Something inside him shattered, and then reformed in the very next breath. He closed his eyes, as though bracing against the force of her love. When he opened them again, they were shining. “I know you would,” he whispered. “That’s why I love you.” The words fell from him not like a confession, but like a vow. One he’d carried quietly for years, tucked in the safest corner of his heart.
“I am hopelessly in love with you, Lizzy.” His voice deepened, thick with memory and truth. “I have loved you since you were a little girl with pigtails and too much spirit, and I have loved you every year since, as you became the fiercest, most breathtaking woman I have ever known.”
He wrapped his arms around her waist and drew her in, forehead still resting gently against hers. “I don’t have two coins to rub together...”
“I don’t care,” she whispered. “I love you. All I want is you.”
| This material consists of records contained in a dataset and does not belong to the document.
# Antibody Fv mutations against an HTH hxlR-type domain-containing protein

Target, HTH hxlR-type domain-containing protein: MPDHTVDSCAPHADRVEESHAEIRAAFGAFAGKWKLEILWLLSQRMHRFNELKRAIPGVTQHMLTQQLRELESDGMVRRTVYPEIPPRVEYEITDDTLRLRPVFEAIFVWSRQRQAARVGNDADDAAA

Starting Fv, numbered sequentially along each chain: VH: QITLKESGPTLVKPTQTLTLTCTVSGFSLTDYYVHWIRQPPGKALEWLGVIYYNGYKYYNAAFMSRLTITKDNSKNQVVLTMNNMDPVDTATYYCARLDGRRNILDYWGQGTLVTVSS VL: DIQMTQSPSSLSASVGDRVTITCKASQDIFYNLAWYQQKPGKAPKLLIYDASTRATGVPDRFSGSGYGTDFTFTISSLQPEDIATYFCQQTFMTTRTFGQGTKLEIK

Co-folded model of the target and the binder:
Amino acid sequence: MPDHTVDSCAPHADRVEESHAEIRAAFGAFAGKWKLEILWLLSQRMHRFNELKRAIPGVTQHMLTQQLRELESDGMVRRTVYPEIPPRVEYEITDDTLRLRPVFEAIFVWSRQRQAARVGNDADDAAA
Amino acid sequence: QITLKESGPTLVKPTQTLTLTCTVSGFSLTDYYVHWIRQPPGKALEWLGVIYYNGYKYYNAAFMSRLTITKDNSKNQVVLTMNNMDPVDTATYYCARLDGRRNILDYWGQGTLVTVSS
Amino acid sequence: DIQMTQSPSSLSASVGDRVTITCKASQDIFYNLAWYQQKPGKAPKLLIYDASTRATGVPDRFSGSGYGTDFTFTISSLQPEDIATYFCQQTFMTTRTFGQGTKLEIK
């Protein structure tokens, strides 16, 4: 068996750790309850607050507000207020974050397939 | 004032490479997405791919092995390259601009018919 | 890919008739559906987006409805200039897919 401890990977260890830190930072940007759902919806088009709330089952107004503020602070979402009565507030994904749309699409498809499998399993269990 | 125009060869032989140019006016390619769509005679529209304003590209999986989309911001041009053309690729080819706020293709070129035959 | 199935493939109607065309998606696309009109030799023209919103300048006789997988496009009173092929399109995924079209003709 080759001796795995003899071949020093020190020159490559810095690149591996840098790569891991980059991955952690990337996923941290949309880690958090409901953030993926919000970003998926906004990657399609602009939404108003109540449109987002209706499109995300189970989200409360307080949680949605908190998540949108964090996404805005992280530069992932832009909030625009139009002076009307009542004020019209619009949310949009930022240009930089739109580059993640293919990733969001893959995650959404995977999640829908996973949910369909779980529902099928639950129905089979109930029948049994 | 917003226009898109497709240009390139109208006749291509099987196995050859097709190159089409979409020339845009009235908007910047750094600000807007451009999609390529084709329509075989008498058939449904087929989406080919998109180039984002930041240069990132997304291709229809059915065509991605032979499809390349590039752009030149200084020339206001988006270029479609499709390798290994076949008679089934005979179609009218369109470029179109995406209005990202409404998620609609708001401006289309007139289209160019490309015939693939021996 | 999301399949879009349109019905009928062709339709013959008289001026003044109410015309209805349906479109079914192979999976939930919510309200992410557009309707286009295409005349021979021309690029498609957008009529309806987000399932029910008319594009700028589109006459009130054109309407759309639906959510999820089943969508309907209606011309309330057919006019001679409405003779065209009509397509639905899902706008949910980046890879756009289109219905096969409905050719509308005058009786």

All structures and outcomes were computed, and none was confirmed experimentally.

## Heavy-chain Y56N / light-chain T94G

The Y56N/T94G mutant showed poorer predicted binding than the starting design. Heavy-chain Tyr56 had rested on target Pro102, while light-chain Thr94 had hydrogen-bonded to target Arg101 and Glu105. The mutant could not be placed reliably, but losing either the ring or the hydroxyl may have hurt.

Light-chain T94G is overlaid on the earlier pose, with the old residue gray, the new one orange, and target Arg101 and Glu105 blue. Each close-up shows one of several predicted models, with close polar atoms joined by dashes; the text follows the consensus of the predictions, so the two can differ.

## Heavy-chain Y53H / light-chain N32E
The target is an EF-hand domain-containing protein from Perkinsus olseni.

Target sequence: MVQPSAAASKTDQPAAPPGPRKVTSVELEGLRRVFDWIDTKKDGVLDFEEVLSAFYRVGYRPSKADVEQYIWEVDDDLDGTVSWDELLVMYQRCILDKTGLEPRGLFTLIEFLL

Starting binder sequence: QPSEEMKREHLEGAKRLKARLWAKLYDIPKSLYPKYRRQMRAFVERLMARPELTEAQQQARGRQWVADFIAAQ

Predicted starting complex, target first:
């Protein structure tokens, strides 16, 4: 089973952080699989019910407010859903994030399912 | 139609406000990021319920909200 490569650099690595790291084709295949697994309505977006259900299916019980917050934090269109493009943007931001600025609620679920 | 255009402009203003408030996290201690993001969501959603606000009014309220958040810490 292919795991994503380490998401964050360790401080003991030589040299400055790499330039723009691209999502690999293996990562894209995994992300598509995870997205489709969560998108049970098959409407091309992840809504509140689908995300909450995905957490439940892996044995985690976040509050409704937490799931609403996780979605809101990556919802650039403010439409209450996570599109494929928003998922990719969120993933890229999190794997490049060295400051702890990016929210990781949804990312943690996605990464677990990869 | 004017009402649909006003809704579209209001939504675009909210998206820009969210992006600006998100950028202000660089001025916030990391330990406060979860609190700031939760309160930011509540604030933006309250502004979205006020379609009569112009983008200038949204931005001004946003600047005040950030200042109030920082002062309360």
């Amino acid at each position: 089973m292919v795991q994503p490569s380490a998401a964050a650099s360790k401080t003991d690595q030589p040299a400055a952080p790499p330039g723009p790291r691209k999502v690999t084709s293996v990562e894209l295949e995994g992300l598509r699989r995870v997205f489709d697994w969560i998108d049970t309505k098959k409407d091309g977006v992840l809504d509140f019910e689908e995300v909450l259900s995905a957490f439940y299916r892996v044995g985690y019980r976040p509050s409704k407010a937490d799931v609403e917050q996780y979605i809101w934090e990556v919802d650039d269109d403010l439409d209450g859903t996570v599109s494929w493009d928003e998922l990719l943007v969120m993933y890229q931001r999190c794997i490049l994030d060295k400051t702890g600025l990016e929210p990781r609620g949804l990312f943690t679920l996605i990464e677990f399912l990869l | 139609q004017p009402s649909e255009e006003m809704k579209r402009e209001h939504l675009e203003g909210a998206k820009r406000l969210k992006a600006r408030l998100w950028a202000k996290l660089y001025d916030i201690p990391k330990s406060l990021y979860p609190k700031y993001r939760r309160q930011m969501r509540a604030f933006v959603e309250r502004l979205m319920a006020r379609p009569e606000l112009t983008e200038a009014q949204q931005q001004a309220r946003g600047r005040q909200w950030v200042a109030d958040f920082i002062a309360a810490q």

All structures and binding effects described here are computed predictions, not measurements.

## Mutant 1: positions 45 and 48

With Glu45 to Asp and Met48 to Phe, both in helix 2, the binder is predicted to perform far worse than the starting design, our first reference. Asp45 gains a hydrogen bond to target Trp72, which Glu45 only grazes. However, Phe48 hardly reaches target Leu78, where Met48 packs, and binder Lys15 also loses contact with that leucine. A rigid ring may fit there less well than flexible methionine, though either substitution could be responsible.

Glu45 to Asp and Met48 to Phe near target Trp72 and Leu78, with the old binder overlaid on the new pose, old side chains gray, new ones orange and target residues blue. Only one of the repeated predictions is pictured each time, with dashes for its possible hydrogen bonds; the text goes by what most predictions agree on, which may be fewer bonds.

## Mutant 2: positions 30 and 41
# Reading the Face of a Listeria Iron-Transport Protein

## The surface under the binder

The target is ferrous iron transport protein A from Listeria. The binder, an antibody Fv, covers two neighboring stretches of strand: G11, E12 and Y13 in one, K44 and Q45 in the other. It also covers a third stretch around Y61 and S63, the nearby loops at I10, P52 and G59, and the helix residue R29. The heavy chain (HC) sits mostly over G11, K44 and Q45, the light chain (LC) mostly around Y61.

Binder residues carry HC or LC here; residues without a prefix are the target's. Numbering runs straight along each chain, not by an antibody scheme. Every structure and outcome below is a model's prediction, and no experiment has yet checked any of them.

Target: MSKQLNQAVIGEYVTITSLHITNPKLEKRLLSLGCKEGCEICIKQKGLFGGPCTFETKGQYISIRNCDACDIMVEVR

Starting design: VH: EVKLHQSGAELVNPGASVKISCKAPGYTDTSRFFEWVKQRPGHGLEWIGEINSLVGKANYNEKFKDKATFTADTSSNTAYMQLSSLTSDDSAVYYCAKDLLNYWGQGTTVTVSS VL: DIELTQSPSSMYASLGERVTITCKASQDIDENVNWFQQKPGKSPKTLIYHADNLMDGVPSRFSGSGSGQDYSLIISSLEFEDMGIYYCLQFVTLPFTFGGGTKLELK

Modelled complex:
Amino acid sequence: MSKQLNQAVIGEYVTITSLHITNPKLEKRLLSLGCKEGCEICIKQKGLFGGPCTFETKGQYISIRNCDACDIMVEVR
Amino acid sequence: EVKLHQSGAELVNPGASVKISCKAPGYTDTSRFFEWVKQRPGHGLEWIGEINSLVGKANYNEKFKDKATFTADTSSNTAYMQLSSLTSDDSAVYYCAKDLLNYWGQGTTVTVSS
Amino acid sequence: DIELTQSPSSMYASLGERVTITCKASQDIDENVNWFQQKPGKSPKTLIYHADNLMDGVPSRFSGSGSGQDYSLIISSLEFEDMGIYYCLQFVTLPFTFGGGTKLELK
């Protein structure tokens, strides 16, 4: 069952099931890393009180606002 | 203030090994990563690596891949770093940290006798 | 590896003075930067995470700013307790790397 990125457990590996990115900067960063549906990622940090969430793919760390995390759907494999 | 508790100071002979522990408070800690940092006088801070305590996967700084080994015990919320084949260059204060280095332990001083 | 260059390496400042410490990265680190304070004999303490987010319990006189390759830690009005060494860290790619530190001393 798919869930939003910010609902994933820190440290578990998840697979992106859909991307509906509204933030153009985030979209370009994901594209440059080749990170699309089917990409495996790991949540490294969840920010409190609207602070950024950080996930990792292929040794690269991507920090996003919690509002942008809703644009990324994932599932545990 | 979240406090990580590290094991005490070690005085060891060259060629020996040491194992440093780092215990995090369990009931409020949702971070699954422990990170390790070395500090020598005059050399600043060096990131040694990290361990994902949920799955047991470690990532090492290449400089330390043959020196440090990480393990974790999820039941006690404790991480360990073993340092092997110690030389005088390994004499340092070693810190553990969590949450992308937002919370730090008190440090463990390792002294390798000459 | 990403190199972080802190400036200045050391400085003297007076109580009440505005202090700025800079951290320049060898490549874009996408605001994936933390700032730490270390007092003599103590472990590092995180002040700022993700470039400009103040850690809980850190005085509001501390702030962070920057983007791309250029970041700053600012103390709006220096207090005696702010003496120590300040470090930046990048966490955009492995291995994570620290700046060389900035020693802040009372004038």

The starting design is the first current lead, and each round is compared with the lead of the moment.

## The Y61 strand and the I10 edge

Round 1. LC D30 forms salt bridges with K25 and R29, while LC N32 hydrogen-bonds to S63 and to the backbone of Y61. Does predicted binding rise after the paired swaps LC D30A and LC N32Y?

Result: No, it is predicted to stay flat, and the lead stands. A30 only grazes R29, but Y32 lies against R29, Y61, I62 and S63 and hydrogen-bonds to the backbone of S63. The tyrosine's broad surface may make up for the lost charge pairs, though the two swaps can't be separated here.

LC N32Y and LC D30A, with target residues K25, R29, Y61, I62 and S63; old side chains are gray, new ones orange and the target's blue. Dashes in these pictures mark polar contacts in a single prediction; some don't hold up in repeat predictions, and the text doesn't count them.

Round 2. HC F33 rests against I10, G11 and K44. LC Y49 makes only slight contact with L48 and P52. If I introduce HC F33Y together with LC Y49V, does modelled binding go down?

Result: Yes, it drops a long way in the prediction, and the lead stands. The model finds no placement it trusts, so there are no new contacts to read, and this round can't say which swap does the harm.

He let out a breath that sounded almost like a laugh, but it was soft, disbelieving, full of wonder. “Well then,” he murmured, breathless, “Sarah Elizabeth Weston, though it may very well bethe greatest mistake of your life, will you do me the greatest honor of mine... and marry me?”
She smiled through the tears in her eyes and pulled his face toward hers until their noses touched. “Yes,” she whispered against his lips. “Yes, I will marry you.” Then louder, steadier, as if sealing the truth between them: “And it won’t be a mistake. Being your wife will be the greatest joy of my life, Matthew Fenwick, and I never want to hear you say anything different.”
He kissed her, long, deep and true. His arms tight around her, her hands buried in his coat. It was the kind of kiss that felt like a beginning. When they finally broke apart, she grinned at him, cheeks flushed, eyes alight. “If we confess all the secret kisses we’ve stolen,” she said, breathless, “we could probably plead for a special license and marry in a few days.”